Scan the lines below for the string "them" and report how many lines contain it, giving only the number.

Records excerpted from a collection:
========

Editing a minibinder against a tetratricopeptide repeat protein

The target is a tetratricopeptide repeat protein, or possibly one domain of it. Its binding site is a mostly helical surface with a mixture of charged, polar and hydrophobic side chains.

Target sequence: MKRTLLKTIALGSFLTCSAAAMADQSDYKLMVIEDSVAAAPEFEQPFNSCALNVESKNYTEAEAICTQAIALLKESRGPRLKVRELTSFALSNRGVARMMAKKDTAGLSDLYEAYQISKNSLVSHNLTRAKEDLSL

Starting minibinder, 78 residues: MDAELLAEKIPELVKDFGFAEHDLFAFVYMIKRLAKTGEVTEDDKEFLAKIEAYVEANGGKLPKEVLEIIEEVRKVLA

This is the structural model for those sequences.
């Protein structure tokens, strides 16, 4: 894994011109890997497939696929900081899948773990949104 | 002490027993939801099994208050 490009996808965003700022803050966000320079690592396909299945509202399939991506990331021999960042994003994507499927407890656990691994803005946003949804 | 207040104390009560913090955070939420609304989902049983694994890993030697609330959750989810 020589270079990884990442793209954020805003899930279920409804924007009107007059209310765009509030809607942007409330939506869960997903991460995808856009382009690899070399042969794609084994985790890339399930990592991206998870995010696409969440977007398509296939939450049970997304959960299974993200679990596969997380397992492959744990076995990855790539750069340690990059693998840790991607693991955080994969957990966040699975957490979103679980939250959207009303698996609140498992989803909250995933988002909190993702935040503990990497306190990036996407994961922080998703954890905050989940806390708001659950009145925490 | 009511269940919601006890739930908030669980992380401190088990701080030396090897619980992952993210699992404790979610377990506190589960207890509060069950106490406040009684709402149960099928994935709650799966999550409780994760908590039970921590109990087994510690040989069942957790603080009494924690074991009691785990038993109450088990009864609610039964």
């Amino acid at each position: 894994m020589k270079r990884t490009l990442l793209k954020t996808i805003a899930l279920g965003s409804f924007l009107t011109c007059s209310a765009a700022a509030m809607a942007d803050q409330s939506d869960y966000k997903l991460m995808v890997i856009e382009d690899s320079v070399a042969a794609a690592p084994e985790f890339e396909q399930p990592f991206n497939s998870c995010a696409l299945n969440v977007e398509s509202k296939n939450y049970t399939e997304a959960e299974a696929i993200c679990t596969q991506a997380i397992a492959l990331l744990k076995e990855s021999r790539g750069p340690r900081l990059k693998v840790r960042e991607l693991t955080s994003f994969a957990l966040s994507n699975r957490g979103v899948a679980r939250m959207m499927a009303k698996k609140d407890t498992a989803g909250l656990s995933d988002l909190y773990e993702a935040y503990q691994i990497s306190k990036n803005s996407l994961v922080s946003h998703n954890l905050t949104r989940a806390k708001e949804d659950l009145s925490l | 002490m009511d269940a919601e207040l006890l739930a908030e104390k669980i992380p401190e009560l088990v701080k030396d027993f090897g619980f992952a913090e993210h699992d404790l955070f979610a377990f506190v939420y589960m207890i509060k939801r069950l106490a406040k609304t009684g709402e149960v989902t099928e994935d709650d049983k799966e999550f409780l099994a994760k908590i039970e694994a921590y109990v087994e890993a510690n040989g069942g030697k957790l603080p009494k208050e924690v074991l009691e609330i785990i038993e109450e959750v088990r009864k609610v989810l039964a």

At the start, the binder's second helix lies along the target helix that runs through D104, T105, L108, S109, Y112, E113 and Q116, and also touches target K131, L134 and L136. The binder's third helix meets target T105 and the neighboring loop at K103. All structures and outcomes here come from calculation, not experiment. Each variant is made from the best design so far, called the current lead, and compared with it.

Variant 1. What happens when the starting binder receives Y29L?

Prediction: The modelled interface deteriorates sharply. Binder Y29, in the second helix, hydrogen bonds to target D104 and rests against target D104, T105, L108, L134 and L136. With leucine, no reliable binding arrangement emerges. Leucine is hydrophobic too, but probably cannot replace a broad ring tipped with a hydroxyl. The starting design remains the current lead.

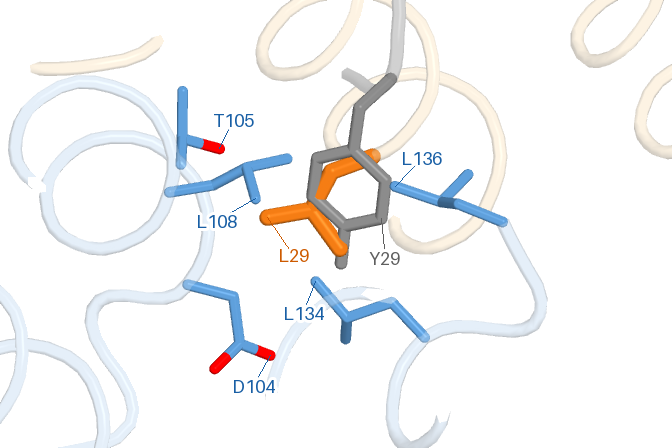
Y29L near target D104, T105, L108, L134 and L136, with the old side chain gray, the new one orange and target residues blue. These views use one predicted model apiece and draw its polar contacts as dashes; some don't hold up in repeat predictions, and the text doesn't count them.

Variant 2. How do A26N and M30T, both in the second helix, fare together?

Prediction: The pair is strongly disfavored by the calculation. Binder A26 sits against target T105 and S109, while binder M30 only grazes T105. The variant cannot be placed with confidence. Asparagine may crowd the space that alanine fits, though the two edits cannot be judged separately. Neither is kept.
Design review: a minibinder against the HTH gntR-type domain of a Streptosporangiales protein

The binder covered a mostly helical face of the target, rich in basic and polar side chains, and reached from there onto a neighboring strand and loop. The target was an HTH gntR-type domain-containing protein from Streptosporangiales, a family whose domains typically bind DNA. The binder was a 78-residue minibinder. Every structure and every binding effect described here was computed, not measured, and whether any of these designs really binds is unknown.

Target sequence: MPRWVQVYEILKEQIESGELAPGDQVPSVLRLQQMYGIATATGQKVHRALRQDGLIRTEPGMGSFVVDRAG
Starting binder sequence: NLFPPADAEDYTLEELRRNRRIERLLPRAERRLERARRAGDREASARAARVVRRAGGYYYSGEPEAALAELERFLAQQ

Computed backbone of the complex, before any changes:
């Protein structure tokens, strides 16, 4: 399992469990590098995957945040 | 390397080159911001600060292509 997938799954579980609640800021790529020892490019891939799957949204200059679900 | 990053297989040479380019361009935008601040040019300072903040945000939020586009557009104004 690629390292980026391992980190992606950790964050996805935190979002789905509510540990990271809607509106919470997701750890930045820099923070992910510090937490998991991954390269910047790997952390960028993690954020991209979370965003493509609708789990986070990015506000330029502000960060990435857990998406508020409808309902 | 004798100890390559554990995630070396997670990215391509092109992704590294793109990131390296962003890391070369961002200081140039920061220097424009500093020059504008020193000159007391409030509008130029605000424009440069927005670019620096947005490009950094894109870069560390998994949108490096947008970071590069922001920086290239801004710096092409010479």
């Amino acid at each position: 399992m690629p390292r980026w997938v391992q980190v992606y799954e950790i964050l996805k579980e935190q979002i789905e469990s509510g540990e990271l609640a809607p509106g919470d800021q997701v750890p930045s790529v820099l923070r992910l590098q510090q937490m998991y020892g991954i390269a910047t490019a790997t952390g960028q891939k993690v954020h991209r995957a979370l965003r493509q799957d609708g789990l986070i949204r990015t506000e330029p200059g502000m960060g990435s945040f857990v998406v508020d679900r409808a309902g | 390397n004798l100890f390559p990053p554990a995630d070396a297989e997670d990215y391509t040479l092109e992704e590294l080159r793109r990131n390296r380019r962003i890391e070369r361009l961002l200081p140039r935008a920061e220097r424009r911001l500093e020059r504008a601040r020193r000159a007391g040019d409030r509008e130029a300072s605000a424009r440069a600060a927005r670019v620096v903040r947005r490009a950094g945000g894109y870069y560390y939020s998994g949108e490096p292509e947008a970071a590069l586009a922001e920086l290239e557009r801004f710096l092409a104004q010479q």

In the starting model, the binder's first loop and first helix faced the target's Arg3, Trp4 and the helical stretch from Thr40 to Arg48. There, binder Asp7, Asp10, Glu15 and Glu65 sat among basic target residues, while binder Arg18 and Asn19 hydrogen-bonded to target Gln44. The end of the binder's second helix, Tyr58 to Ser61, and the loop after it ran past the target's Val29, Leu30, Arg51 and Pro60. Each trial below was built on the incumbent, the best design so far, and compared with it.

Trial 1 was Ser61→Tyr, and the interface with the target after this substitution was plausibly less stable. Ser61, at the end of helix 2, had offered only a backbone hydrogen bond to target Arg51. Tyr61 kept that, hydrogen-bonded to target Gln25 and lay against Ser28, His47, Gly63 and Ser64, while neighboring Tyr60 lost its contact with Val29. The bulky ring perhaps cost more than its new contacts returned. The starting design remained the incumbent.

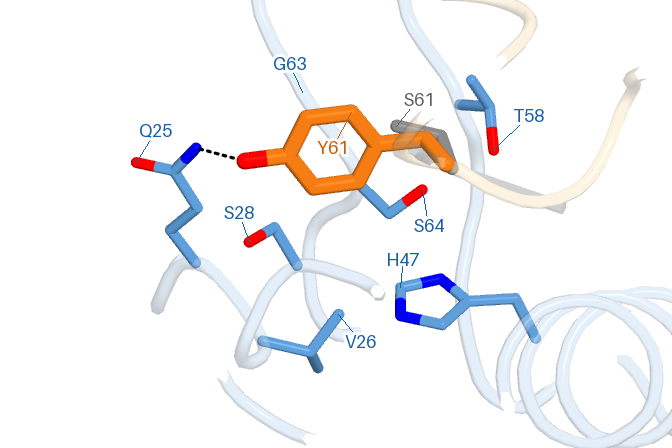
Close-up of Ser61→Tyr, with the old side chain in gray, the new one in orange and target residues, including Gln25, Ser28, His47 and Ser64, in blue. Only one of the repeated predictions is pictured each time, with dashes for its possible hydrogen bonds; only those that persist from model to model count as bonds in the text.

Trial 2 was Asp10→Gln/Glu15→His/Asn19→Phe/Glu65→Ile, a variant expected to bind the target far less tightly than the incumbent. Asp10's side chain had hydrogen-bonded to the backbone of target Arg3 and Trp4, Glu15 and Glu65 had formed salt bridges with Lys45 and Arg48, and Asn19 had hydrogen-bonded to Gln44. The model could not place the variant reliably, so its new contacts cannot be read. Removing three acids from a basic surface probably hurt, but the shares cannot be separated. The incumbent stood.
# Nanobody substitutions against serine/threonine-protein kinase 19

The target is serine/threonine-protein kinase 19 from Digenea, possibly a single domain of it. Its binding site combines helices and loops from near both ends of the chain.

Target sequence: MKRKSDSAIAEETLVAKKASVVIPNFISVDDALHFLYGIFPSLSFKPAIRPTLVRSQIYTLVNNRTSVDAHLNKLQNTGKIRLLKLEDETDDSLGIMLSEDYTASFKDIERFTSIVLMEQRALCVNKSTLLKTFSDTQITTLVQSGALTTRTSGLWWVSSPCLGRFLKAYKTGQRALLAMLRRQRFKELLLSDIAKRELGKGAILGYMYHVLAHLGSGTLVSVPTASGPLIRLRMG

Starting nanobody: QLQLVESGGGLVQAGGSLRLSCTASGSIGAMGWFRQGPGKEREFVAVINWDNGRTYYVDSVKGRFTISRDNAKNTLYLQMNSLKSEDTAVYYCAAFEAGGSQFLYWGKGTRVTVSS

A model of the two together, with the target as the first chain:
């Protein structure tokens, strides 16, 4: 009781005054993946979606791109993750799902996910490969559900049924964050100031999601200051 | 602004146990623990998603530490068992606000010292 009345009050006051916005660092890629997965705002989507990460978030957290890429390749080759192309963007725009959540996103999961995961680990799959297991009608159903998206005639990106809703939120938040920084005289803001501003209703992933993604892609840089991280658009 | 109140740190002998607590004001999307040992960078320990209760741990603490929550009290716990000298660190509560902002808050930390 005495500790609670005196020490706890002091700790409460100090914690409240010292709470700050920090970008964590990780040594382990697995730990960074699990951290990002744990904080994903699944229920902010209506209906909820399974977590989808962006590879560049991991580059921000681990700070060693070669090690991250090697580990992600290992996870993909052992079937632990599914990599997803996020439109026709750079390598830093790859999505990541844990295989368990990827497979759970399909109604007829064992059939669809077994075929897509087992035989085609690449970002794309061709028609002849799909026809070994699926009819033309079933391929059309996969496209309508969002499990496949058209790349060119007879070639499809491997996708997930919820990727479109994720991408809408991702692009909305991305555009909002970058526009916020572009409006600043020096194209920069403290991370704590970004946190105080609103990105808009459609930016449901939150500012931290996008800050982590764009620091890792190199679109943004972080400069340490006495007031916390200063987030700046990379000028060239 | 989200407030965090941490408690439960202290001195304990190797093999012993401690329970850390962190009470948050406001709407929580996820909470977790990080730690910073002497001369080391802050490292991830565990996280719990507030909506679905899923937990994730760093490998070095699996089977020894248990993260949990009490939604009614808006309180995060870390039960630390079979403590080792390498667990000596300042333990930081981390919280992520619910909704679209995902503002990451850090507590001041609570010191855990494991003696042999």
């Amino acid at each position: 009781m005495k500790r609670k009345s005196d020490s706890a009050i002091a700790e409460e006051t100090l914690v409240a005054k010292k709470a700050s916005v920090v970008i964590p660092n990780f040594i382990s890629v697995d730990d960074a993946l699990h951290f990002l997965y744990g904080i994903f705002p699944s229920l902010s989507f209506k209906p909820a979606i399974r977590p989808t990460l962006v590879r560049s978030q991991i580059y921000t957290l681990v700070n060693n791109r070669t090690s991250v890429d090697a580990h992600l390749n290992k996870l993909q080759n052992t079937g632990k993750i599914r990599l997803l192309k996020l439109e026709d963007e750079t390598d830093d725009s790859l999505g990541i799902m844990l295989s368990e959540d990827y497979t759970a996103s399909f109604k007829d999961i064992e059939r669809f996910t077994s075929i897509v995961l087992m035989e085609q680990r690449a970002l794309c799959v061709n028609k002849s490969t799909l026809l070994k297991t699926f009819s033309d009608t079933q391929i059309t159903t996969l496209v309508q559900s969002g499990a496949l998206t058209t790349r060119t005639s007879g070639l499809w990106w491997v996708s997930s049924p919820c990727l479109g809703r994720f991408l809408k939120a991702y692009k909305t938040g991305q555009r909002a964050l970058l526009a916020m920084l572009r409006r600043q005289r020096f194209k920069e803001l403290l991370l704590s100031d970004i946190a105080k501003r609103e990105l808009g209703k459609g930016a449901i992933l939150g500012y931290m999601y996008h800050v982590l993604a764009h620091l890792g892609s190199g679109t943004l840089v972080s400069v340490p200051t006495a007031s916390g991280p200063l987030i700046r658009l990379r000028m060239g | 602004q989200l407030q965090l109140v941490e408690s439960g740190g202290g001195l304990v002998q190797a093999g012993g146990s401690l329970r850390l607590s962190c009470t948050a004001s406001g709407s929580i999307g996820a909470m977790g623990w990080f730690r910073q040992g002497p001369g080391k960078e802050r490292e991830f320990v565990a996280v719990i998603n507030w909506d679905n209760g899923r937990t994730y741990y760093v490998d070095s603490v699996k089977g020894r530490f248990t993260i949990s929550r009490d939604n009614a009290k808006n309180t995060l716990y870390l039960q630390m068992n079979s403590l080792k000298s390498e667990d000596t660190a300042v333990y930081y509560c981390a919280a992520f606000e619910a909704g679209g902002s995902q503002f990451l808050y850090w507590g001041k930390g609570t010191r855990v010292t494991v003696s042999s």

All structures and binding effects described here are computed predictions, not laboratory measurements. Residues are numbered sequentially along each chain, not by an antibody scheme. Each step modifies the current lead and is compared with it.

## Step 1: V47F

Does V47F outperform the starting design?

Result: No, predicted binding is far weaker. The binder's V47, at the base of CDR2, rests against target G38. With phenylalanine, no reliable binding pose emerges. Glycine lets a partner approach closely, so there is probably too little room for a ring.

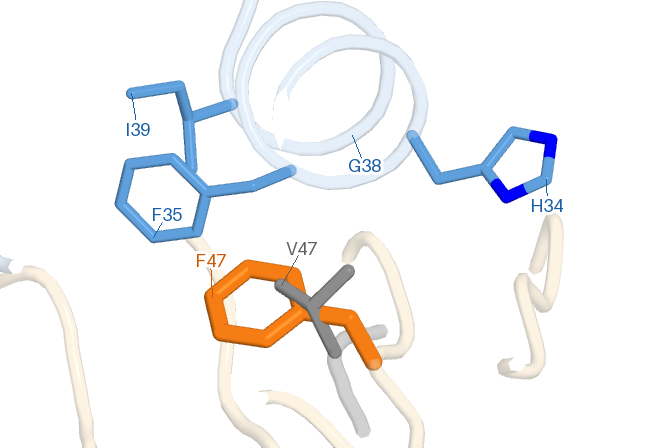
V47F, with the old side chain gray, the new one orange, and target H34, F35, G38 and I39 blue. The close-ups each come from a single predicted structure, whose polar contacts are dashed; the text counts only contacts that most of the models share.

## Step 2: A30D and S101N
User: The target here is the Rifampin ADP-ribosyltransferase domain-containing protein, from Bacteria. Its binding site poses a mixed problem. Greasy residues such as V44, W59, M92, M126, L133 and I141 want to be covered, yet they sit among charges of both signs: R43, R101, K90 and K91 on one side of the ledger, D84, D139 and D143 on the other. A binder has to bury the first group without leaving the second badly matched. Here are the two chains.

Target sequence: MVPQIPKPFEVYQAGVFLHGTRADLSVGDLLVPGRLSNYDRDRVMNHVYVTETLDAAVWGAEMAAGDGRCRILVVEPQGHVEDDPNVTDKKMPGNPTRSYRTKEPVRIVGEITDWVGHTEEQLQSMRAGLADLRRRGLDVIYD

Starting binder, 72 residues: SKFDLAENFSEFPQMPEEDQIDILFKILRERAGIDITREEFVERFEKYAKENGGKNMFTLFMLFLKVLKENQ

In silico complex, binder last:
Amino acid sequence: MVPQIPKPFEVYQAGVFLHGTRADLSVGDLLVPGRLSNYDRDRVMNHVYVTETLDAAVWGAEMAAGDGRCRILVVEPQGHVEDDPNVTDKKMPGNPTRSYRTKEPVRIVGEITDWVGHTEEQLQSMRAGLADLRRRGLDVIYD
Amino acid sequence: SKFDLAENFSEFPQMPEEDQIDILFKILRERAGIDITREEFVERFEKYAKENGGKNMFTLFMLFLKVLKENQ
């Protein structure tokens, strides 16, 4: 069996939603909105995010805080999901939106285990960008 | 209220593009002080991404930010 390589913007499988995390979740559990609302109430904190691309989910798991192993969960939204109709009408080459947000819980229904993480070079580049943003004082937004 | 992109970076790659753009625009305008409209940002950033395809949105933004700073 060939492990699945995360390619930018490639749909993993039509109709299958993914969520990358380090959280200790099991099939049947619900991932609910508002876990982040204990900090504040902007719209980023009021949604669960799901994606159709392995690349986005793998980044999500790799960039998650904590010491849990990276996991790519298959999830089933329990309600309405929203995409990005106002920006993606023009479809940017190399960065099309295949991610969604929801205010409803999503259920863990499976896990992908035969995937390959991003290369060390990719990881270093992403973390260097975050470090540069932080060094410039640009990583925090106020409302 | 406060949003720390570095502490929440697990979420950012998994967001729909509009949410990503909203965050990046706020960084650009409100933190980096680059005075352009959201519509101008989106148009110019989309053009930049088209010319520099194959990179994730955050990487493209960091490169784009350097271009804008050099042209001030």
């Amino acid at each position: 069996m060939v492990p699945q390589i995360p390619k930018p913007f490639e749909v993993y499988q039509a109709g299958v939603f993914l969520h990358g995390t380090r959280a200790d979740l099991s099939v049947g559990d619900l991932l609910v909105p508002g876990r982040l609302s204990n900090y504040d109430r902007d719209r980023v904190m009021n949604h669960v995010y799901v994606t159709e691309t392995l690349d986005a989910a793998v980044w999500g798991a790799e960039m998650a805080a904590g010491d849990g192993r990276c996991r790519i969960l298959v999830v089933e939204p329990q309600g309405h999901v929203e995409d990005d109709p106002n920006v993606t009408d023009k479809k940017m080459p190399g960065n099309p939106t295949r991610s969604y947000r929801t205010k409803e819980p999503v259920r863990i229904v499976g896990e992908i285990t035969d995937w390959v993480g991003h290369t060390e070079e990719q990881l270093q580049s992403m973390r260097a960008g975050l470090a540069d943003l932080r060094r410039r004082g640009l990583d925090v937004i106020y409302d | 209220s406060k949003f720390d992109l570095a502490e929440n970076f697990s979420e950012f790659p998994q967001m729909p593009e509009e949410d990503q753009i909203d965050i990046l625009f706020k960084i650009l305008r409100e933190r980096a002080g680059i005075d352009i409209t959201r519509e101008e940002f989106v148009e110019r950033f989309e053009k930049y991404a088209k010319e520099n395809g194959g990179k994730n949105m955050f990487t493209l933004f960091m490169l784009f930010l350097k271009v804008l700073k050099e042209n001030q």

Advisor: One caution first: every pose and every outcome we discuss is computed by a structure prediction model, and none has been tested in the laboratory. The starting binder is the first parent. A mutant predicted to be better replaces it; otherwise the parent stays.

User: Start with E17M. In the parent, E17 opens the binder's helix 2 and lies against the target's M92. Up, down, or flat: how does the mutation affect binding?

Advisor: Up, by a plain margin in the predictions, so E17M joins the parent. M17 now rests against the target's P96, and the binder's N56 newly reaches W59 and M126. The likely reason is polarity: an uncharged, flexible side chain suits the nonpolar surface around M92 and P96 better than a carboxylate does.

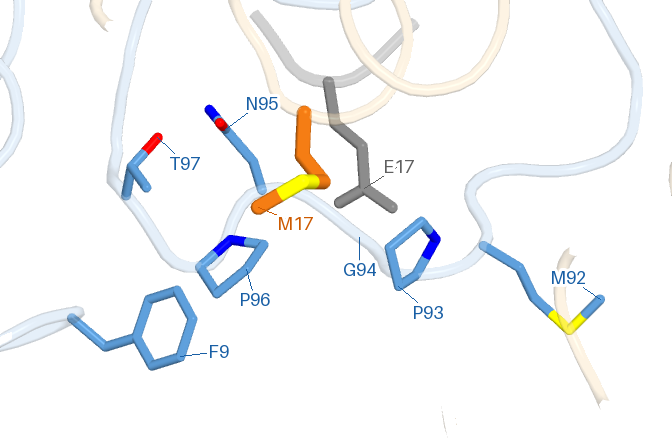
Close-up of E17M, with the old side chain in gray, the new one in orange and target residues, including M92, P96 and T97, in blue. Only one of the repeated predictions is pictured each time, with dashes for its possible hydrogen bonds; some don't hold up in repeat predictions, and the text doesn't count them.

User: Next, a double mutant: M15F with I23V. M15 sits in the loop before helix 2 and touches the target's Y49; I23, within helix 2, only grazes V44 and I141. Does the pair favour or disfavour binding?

========

### Task output
2